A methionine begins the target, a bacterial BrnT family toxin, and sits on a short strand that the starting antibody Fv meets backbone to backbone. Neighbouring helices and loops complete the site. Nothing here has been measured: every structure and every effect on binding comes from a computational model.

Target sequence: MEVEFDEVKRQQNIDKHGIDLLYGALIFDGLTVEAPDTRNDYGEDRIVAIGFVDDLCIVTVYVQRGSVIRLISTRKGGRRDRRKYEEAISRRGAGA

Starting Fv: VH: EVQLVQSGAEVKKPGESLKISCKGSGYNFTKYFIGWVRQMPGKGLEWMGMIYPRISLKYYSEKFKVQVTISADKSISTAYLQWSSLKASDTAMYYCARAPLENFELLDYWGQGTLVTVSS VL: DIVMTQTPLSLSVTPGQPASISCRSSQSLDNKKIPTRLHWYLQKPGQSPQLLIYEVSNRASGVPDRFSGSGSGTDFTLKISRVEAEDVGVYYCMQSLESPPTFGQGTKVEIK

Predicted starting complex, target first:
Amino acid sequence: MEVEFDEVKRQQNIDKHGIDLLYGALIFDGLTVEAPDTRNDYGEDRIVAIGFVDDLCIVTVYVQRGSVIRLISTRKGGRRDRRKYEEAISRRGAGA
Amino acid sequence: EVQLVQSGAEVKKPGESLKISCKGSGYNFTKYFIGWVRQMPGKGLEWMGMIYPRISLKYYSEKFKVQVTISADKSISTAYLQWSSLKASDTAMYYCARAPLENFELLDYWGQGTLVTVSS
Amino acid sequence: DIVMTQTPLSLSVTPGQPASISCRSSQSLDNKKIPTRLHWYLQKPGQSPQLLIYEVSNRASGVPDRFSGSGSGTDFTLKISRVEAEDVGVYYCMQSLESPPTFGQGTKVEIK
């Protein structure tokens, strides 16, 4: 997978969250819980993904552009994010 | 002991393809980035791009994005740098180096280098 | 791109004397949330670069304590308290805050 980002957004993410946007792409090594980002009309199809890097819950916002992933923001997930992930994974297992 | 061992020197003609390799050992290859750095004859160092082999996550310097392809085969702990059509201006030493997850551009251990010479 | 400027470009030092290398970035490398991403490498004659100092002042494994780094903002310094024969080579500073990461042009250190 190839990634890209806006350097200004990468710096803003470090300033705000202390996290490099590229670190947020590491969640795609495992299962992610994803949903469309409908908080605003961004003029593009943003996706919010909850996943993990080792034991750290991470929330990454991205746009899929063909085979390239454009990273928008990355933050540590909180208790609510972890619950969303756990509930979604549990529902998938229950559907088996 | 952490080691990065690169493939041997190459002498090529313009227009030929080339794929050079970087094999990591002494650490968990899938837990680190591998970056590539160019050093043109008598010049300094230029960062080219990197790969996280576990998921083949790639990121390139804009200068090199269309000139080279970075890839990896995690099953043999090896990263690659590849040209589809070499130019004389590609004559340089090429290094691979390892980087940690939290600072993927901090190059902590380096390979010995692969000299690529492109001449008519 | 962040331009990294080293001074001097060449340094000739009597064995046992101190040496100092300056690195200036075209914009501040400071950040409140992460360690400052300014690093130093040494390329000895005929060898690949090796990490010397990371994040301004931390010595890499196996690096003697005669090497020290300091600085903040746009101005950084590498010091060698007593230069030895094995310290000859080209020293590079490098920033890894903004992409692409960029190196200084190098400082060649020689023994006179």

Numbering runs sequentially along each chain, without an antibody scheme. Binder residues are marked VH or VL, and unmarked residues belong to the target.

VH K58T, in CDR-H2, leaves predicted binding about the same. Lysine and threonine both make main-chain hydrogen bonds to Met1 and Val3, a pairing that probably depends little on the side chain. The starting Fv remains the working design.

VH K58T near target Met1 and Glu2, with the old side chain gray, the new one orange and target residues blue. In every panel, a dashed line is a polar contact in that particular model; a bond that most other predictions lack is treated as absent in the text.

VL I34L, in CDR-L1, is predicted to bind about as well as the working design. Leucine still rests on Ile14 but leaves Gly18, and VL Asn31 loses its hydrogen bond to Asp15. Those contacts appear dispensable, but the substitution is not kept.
____________
▶ _THE TASK_: Please restate word for word only the lines from the one with "Numbering runs sequentially" through the final line of the listing above, both of them included.

▶ _WRITTEN RESPONSE_:
Numbering runs sequentially along each chain, without an antibody scheme. Binder residues are marked VH or VL, and unmarked residues belong to the target.

VH K58T, in CDR-H2, leaves predicted binding about the same. Lysine and threonine both make main-chain hydrogen bonds to Met1 and Val3, a pairing that probably depends little on the side chain. The starting Fv remains the working design.

VH K58T near target Met1 and Glu2, with the old side chain gray, the new one orange and target residues blue. In every panel, a dashed line is a polar contact in that particular model; a bond that most other predictions lack is treated as absent in the text.

VL I34L, in CDR-L1, is predicted to bind about as well as the working design. Leucine still rests on Ile14 but leaves Gly18, and VL Asn31 loses its hydrogen bond to Asp15. Those contacts appear dispensable, but the substitution is not kept.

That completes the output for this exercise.